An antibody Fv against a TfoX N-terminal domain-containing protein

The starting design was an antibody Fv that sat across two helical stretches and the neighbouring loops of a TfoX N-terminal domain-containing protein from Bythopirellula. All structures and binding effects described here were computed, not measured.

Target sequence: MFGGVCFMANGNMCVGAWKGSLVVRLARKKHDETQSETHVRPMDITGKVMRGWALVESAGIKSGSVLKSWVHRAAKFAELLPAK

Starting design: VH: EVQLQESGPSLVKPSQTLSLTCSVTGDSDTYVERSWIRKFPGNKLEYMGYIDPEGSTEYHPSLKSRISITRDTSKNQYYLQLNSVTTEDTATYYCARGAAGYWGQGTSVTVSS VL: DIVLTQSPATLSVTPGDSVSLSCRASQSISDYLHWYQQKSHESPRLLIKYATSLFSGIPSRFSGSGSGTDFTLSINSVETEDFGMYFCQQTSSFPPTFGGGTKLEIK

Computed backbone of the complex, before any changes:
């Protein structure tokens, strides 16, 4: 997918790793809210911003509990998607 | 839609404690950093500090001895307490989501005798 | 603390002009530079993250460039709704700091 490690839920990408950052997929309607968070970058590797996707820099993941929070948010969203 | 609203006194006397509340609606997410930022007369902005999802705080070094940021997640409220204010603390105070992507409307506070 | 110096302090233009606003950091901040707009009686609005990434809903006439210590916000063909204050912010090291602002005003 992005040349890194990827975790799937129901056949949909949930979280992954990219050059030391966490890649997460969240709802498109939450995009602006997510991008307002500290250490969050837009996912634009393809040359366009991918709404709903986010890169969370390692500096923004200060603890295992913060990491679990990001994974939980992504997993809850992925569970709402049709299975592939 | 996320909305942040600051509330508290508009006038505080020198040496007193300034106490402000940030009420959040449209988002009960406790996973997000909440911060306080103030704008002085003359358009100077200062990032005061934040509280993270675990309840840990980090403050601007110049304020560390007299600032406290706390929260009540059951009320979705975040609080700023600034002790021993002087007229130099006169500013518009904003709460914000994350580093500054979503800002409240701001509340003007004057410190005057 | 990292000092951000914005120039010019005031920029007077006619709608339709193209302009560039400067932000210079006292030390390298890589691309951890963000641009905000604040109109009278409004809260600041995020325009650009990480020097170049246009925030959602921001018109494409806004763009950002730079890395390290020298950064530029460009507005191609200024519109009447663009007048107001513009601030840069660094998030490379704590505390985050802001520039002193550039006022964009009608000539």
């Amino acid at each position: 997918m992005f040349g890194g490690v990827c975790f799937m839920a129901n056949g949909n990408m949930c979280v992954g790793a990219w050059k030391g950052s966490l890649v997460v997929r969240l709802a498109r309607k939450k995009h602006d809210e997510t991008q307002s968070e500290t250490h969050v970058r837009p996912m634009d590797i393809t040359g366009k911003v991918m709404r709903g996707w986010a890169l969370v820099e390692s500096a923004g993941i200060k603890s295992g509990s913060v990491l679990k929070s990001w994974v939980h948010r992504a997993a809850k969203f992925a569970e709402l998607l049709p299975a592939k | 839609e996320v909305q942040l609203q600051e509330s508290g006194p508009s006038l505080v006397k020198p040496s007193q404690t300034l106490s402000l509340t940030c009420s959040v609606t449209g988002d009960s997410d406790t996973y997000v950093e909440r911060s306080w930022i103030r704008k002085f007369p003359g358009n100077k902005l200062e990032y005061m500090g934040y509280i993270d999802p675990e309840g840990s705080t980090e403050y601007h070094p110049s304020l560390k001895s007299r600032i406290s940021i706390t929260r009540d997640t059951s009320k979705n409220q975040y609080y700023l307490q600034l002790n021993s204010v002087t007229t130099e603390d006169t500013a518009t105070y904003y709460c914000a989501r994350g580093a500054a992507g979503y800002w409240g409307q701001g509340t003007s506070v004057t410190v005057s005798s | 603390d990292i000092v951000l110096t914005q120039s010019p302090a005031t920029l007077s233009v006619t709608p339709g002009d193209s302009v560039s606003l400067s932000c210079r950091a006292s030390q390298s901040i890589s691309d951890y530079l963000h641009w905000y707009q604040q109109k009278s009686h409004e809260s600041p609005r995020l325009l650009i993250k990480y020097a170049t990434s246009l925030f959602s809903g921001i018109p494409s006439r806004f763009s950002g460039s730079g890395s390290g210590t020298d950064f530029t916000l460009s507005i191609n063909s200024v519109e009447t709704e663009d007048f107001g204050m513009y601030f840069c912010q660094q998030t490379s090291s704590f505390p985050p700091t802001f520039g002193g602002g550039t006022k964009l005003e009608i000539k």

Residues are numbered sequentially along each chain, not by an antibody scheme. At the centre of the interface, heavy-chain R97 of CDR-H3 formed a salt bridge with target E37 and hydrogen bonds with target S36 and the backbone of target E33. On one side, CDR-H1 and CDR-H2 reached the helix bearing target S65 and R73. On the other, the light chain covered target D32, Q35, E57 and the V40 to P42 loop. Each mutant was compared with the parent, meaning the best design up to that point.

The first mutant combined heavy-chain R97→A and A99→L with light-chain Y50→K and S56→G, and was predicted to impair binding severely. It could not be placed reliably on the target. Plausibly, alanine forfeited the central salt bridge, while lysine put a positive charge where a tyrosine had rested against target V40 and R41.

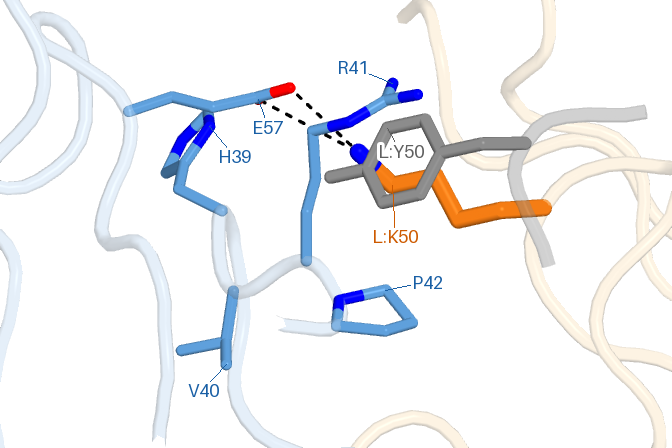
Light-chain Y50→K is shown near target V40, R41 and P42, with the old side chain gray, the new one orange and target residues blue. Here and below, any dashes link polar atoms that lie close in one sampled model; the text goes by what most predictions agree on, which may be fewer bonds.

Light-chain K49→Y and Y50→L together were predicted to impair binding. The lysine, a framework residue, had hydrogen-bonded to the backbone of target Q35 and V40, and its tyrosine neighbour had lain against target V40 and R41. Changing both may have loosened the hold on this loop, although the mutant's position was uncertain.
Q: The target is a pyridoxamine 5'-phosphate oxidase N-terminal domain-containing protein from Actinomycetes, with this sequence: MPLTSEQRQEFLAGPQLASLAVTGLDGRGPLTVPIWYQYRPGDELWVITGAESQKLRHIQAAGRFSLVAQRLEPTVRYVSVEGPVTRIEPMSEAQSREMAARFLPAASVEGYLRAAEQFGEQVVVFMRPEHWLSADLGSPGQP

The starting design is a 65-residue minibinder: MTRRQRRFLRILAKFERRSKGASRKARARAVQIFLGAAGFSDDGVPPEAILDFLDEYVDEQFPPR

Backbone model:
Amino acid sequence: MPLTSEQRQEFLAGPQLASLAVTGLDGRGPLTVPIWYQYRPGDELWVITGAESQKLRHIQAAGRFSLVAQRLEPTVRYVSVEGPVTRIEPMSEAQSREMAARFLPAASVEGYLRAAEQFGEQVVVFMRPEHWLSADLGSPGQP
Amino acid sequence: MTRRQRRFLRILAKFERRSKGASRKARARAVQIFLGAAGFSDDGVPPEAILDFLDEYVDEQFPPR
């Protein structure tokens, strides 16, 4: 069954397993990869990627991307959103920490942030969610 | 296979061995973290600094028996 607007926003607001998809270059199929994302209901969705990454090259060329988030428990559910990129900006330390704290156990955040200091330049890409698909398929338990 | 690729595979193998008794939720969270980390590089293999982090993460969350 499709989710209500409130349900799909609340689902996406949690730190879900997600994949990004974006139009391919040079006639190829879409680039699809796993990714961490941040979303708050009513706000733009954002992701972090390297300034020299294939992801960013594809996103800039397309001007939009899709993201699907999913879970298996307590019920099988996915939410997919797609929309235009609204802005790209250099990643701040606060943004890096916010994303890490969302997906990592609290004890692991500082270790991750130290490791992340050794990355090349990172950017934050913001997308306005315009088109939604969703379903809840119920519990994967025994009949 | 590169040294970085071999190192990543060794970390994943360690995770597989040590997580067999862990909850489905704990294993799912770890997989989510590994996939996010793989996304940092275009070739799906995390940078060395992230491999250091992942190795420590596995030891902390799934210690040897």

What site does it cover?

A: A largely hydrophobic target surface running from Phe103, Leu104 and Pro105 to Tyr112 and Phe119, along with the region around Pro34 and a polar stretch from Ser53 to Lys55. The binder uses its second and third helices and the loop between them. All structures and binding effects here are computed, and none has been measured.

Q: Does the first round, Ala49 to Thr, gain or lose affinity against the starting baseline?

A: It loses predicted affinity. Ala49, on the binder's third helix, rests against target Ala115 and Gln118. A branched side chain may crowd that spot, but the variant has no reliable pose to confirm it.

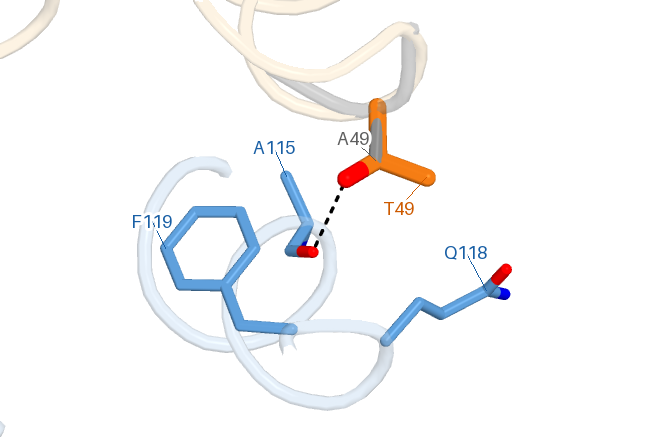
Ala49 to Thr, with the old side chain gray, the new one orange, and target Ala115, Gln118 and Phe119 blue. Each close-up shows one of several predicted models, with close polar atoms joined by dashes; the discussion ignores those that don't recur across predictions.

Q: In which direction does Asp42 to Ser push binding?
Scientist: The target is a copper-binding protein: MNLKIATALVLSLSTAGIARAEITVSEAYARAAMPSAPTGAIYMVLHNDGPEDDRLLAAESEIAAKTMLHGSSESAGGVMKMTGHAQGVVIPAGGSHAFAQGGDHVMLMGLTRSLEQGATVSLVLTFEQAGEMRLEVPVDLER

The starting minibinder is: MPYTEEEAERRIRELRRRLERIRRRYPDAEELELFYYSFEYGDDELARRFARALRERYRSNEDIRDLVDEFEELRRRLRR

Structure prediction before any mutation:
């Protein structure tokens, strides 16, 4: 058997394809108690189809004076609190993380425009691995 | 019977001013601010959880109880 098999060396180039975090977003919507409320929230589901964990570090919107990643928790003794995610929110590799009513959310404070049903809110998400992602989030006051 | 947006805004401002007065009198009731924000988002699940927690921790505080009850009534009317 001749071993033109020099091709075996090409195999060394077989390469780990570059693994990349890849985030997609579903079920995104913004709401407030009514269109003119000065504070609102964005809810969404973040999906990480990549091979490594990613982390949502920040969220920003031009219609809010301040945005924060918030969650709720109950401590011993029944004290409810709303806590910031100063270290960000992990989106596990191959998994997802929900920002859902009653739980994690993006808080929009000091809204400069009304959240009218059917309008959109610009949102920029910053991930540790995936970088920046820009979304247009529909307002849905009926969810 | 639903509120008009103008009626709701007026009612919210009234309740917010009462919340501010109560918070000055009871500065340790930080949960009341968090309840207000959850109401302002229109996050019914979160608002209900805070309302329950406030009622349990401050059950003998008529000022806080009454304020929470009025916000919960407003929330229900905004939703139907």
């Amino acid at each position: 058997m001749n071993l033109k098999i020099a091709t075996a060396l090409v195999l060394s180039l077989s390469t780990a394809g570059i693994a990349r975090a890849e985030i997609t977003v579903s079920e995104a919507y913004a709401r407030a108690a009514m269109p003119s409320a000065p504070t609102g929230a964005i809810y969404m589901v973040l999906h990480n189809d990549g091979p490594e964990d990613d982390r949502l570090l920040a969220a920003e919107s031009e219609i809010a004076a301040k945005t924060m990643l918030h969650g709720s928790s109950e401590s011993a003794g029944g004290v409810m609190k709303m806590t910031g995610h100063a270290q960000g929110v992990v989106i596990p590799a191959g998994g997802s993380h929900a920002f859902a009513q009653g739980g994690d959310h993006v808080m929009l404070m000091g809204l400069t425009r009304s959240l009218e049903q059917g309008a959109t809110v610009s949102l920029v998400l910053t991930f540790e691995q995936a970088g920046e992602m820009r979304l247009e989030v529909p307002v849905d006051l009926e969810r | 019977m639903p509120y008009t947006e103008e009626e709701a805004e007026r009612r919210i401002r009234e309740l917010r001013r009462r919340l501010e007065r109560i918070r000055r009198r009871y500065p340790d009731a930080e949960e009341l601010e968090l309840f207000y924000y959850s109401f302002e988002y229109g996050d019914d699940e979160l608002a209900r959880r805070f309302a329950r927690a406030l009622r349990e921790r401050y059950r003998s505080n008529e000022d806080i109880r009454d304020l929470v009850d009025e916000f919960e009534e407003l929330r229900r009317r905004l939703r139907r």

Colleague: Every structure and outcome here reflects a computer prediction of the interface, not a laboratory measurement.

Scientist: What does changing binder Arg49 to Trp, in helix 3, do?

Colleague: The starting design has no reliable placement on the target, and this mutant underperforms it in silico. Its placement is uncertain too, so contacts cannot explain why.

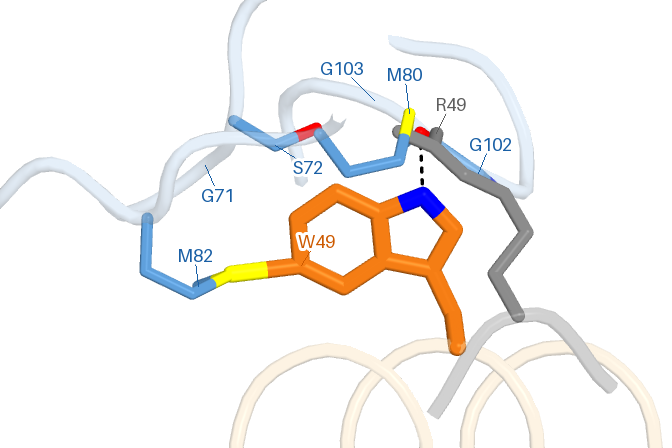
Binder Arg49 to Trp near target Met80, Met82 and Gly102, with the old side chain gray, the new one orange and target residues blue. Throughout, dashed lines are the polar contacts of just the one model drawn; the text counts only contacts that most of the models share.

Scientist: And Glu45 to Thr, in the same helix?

######

▶ **Exercise**
Nothing but an exact copy of the lines from the first one above through the line holding "Computed backbone of" should be returned.

▶ **Exercise solution**
An antibody Fv against a TfoX N-terminal domain-containing protein

The starting design was an antibody Fv that sat across two helical stretches and the neighbouring loops of a TfoX N-terminal domain-containing protein from Bythopirellula. All structures and binding effects described here were computed, not measured.

Target sequence: MFGGVCFMANGNMCVGAWKGSLVVRLARKKHDETQSETHVRPMDITGKVMRGWALVESAGIKSGSVLKSWVHRAAKFAELLPAK

Starting design: VH: EVQLQESGPSLVKPSQTLSLTCSVTGDSDTYVERSWIRKFPGNKLEYMGYIDPEGSTEYHPSLKSRISITRDTSKNQYYLQLNSVTTEDTATYYCARGAAGYWGQGTSVTVSS VL: DIVLTQSPATLSVTPGDSVSLSCRASQSISDYLHWYQQKSHESPRLLIKYATSLFSGIPSRFSGSGSGTDFTLSINSVETEDFGMYFCQQTSSFPPTFGGGTKLEIK

Computed backbone of the complex, before any changes:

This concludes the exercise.